# Data in this exercise

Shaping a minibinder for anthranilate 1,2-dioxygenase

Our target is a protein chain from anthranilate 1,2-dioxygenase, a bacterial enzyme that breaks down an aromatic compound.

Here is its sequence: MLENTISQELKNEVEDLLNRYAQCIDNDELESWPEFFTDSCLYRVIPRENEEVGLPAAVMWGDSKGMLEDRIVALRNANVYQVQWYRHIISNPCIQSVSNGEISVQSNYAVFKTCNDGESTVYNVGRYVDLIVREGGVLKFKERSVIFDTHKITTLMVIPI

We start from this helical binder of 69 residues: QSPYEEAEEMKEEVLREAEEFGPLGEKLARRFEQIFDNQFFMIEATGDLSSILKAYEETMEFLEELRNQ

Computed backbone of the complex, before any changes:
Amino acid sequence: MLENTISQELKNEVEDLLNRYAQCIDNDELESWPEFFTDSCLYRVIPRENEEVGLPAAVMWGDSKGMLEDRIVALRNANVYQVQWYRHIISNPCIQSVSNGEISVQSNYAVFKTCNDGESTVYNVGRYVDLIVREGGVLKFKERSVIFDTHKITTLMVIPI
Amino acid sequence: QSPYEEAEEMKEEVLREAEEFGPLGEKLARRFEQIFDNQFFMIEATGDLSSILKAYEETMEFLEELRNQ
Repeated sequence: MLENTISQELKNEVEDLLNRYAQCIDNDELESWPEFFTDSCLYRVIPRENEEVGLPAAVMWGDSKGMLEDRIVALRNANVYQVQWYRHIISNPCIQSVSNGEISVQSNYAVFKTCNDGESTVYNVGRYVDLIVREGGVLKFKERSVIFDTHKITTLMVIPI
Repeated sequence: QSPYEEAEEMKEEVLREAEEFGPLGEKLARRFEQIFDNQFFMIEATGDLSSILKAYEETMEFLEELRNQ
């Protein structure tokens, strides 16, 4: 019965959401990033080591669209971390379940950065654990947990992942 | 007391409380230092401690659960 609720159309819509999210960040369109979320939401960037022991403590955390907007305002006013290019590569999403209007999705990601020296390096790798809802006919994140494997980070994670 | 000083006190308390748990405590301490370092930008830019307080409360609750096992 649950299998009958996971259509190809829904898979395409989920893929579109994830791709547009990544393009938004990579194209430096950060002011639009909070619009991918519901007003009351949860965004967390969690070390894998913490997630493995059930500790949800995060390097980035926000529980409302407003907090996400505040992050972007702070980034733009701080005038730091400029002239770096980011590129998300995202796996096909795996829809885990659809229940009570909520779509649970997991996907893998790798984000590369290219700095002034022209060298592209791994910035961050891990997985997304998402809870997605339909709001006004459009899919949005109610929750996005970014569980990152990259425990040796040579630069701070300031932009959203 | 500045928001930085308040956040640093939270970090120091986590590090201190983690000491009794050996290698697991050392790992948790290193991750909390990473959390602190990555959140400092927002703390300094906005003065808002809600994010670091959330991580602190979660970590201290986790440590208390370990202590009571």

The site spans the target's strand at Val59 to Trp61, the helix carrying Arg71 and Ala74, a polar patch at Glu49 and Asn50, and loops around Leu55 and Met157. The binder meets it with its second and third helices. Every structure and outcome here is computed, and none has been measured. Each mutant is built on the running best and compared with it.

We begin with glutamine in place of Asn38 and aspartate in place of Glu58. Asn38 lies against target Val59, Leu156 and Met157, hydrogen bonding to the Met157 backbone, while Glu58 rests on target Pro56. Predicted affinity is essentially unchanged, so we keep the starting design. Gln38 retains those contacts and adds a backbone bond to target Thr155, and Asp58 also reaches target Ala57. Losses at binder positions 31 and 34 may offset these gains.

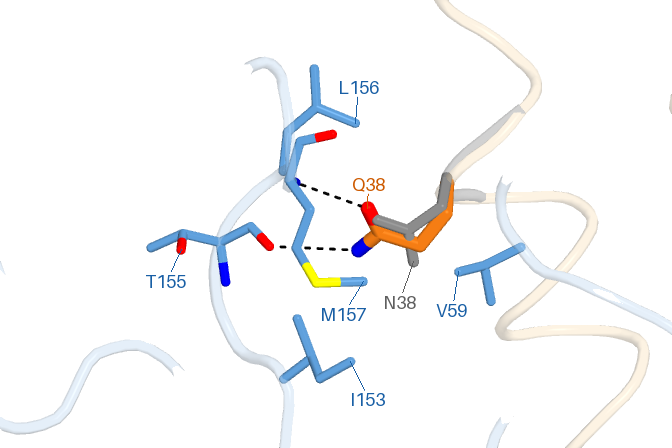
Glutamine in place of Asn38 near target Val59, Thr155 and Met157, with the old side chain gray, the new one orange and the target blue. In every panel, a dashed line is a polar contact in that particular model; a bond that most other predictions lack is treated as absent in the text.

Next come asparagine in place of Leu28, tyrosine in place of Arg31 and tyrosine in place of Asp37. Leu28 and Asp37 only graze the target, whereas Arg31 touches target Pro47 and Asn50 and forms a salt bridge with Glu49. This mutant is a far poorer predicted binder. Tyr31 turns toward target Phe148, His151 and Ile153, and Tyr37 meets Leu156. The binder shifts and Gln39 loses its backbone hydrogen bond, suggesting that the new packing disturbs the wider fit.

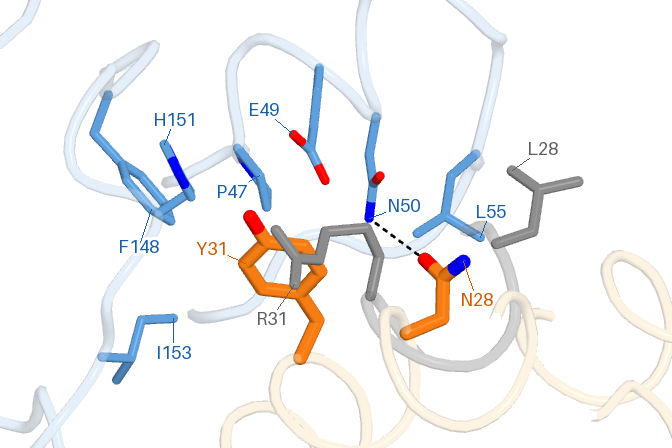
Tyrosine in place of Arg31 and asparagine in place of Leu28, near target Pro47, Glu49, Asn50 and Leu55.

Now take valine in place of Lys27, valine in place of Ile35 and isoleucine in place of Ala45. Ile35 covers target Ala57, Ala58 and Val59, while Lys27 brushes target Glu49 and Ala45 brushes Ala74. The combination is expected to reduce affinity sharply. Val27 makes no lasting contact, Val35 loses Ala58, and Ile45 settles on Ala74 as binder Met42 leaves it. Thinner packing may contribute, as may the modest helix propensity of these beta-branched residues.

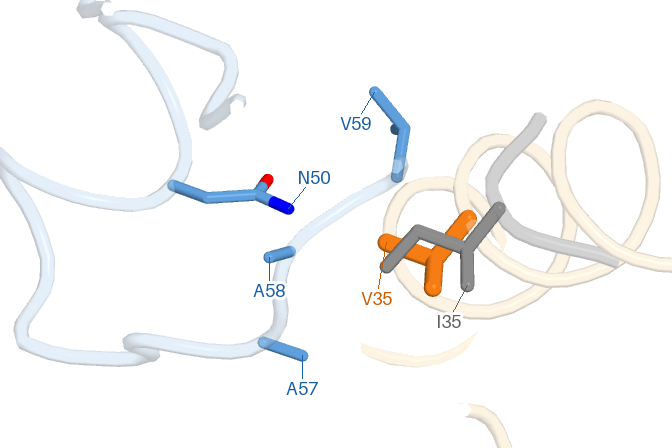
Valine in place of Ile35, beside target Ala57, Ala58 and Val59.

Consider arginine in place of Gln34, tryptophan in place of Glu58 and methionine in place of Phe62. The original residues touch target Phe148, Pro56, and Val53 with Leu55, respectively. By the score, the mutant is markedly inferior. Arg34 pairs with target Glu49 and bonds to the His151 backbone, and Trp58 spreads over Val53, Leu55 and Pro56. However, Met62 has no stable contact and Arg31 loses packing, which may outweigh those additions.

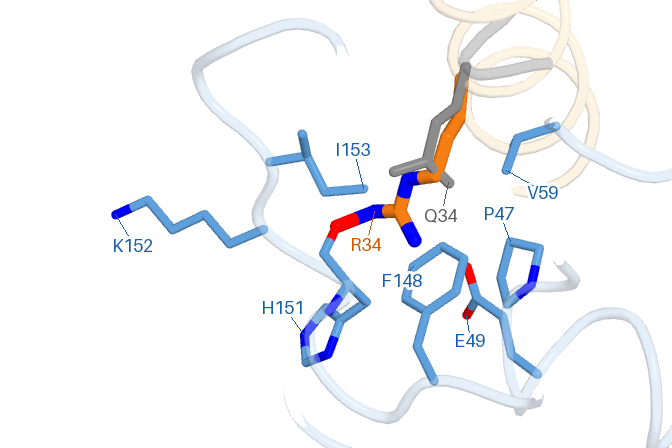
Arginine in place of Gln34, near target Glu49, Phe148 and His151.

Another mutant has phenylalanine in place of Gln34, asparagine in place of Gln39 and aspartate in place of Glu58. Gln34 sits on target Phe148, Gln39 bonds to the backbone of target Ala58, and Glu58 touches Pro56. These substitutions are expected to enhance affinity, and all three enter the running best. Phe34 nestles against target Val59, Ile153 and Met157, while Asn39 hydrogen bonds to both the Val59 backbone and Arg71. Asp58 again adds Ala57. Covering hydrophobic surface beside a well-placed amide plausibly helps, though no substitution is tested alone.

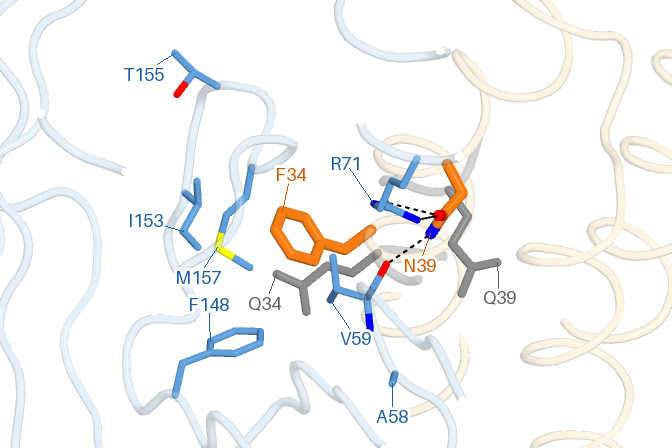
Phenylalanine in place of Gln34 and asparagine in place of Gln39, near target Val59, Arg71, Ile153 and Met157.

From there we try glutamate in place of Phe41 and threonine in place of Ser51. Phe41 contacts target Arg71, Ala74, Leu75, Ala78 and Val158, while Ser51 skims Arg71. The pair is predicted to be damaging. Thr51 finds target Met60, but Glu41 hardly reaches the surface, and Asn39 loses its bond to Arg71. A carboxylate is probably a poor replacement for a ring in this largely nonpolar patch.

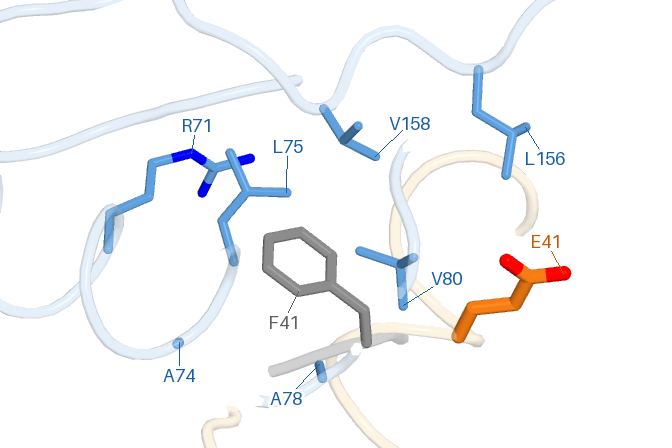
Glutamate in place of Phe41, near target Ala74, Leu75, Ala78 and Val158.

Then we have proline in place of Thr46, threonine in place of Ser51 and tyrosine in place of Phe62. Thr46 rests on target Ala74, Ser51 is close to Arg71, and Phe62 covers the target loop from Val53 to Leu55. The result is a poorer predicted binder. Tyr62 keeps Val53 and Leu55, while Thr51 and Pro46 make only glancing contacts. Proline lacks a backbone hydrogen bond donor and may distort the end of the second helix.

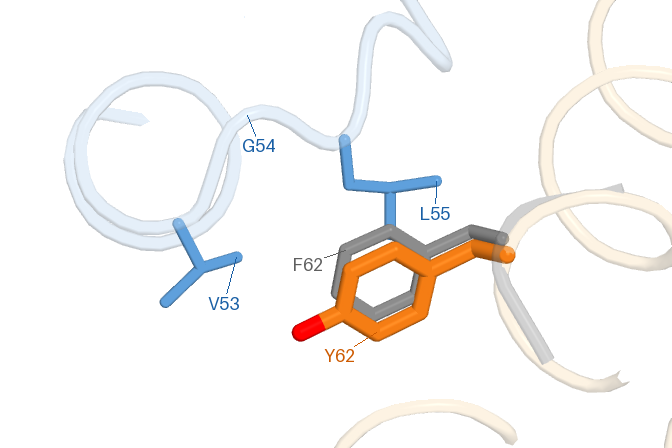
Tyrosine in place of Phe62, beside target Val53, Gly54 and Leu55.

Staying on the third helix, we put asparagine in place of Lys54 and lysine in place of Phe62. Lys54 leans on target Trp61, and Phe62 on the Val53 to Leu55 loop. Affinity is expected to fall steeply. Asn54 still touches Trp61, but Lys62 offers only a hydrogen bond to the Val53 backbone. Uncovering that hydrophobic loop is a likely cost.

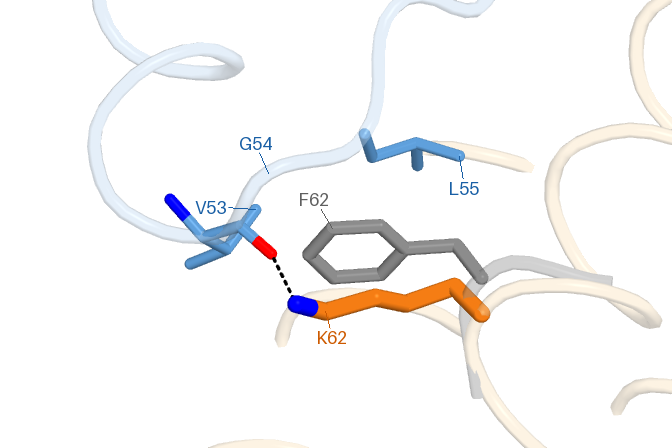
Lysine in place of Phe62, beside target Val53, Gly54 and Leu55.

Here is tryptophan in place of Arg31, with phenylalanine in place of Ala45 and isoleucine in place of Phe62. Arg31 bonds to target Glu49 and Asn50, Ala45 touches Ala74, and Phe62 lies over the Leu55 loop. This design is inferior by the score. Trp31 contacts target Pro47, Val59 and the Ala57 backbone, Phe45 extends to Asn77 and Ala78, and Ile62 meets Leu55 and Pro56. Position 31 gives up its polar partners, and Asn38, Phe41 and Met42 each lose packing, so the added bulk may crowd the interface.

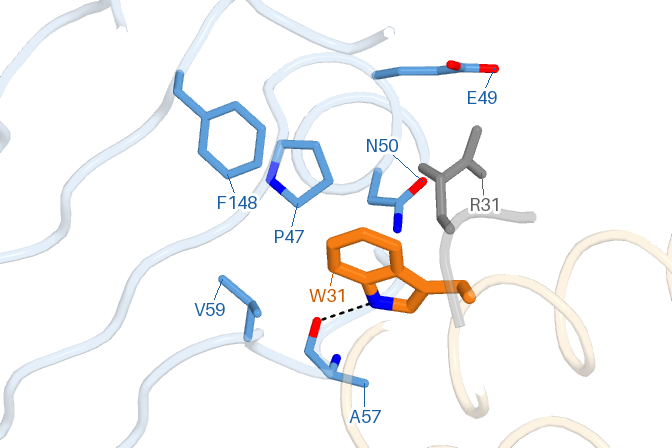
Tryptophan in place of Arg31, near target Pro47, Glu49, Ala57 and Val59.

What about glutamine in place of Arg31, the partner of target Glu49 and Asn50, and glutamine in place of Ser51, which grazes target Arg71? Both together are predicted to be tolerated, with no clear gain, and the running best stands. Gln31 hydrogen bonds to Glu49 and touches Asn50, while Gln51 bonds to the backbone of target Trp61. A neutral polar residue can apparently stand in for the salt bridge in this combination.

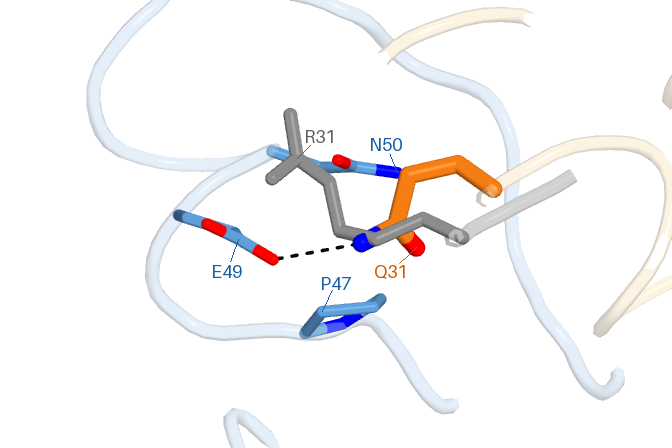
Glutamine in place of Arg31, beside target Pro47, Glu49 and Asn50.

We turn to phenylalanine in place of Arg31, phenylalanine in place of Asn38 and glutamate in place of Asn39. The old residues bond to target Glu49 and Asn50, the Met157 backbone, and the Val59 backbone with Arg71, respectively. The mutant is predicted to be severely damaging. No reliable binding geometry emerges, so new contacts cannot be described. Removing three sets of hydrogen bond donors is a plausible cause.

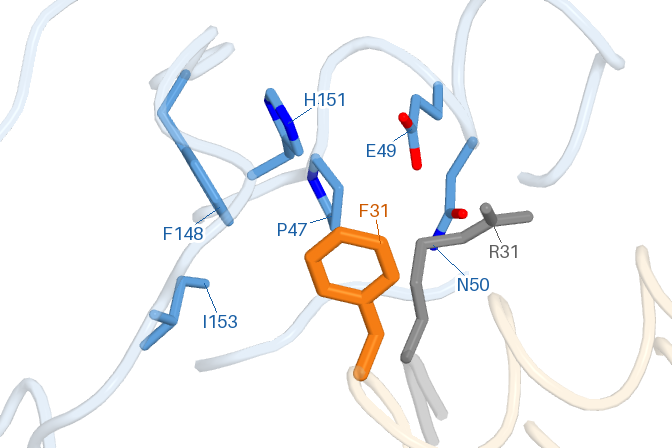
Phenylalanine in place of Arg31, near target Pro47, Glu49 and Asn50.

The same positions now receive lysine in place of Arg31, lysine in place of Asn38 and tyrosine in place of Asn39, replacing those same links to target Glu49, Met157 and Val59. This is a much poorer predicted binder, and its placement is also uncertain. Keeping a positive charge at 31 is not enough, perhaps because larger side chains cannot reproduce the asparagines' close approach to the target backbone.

# Try it
Where in the entries above does the word "anthranilate" appear? Copy each line that has it.

# Exercise response
Shaping a minibinder for anthranilate 1,2-dioxygenase
Our target is a protein chain from anthranilate 1,2-dioxygenase, a bacterial enzyme that breaks down an aromatic compound.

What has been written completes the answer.